Ein „gutes Geld“ ist politisch unerwünscht
Mit der politischen Entscheidung, die Euro-Währungsunion, „koste es, was es wolle“, zu verteidigen und kein Mitgliedsland hängen zu lassen, steht die wirklich große Finanz- und Währungskrise erst noch bevor und mit ihr ein Zusammenbruch. Zu hoch ist die allgemeine Staatsverschuldung, neue Schulden kommen weiter hinzu, und eine Abkehr von der Politik des schlechten ungedeckten Geldes zurück zum einstmals guten sachwert-gedeckten Geld ist politisch völlig unerwünscht, daher wohl noch lange nicht durchsetzbar, also nicht in Sicht.
In hundert Jahren schon drei Währungsreformen
Was daraus dann entsteht, ist ungewiss. „Szenarien“ dafür werden längst entworfen.
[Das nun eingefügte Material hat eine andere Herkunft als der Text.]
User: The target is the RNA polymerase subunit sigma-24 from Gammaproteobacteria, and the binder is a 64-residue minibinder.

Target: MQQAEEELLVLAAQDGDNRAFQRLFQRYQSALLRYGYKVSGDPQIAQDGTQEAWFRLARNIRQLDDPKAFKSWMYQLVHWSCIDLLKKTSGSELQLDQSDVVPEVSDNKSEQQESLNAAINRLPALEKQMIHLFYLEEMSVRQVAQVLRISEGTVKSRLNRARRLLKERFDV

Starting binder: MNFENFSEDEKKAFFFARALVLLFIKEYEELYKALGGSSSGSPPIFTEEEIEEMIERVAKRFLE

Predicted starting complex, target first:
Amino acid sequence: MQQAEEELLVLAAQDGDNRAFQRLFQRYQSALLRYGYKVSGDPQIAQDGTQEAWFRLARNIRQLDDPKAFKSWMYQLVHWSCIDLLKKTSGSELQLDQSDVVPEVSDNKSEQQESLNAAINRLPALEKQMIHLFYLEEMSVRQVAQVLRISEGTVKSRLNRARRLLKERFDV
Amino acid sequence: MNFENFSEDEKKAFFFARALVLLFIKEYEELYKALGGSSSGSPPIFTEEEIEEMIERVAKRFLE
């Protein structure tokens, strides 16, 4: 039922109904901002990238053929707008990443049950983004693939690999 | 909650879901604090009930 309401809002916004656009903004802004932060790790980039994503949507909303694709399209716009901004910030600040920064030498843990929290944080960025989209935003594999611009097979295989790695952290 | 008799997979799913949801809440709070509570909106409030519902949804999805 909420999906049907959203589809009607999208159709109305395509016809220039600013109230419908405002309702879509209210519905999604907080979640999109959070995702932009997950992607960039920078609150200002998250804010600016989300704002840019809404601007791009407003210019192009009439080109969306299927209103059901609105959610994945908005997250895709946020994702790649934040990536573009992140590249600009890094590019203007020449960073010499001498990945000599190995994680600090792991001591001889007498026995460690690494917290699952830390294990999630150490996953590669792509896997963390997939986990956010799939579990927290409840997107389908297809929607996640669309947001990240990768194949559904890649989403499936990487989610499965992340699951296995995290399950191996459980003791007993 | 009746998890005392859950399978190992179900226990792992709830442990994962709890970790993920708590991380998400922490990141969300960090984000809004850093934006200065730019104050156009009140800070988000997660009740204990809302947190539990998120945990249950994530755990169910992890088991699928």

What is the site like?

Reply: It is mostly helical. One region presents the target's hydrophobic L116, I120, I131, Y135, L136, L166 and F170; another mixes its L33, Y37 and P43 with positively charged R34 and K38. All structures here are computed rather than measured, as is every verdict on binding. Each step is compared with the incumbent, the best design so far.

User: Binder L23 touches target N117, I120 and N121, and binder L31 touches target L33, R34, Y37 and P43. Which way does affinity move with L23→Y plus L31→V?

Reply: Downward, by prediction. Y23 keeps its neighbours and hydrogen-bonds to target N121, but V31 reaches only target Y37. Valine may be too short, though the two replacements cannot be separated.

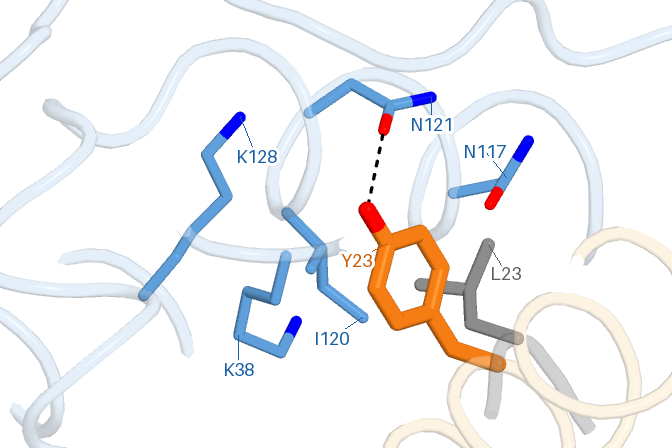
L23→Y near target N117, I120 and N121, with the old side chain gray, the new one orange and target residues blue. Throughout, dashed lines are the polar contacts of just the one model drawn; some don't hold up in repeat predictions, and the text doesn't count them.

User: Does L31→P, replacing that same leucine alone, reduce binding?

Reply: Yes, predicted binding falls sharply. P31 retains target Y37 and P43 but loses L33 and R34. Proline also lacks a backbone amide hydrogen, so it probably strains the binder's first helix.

Was davon eintritt, entzieht sich dem heutigen Wissen ebenfalls. Bandulet malt einiges davon aus und erinnert daran, dass die Deutschen in den zurückliegenden hundert Jahren schon dreimal von einer Währungsreform heimgesucht worden sind: 1914, als mit dem Ausbruch des Ersten Weltkrieges der Goldstandard der Währung aufgegeben wurde (sonst hätte der Krieg nicht finanziert werden können), dann 1923, als mit der Hyperinflation und dem Neubeginn verloren ging und nach dem Zweiten Weltkrieg 1948, als die Geldguthaben auf weniger als 10 Prozent zusammenschmolzen.
Drei Ratschläge
In einem Nachwort reicht Bandulet nötiges Basiswissen für ein Grundverständnis dafür weiter, wie Finanzmärkte funktionieren und was grundsätzlich von welchen Anlagemöglichkeiten zu halten ist. Stichworte dazu sind Liquidität, Anleihen, Immobilien, Aktien, Fremdwährungen, Gold. Darin enthalten sind drei allgemeine Ratschläge: Erstens: „Unterliegen Sie nicht der Geldillusion.“ Zweitens zitiert er Andre´ Kostolany: „Merken Sie sich, die Bank ist nicht Ihr Freund.“ Bandulet fügt noch hinzu: „Merken Sie sich: Der Staat ist nicht Ihr Freund.“ Drittens: „Meiden Sie Modetrends, halten Sie Ihr Portfolio übersichtlich und einfach.“
*) Bruno Bandulet: Die letzten Jahre des Euro. Ein Bericht über das Geld, das die Deutschen nicht wollten. Kopp-Verlag, Rottenburg 2010. 207 Seiten. 19,95 Euro.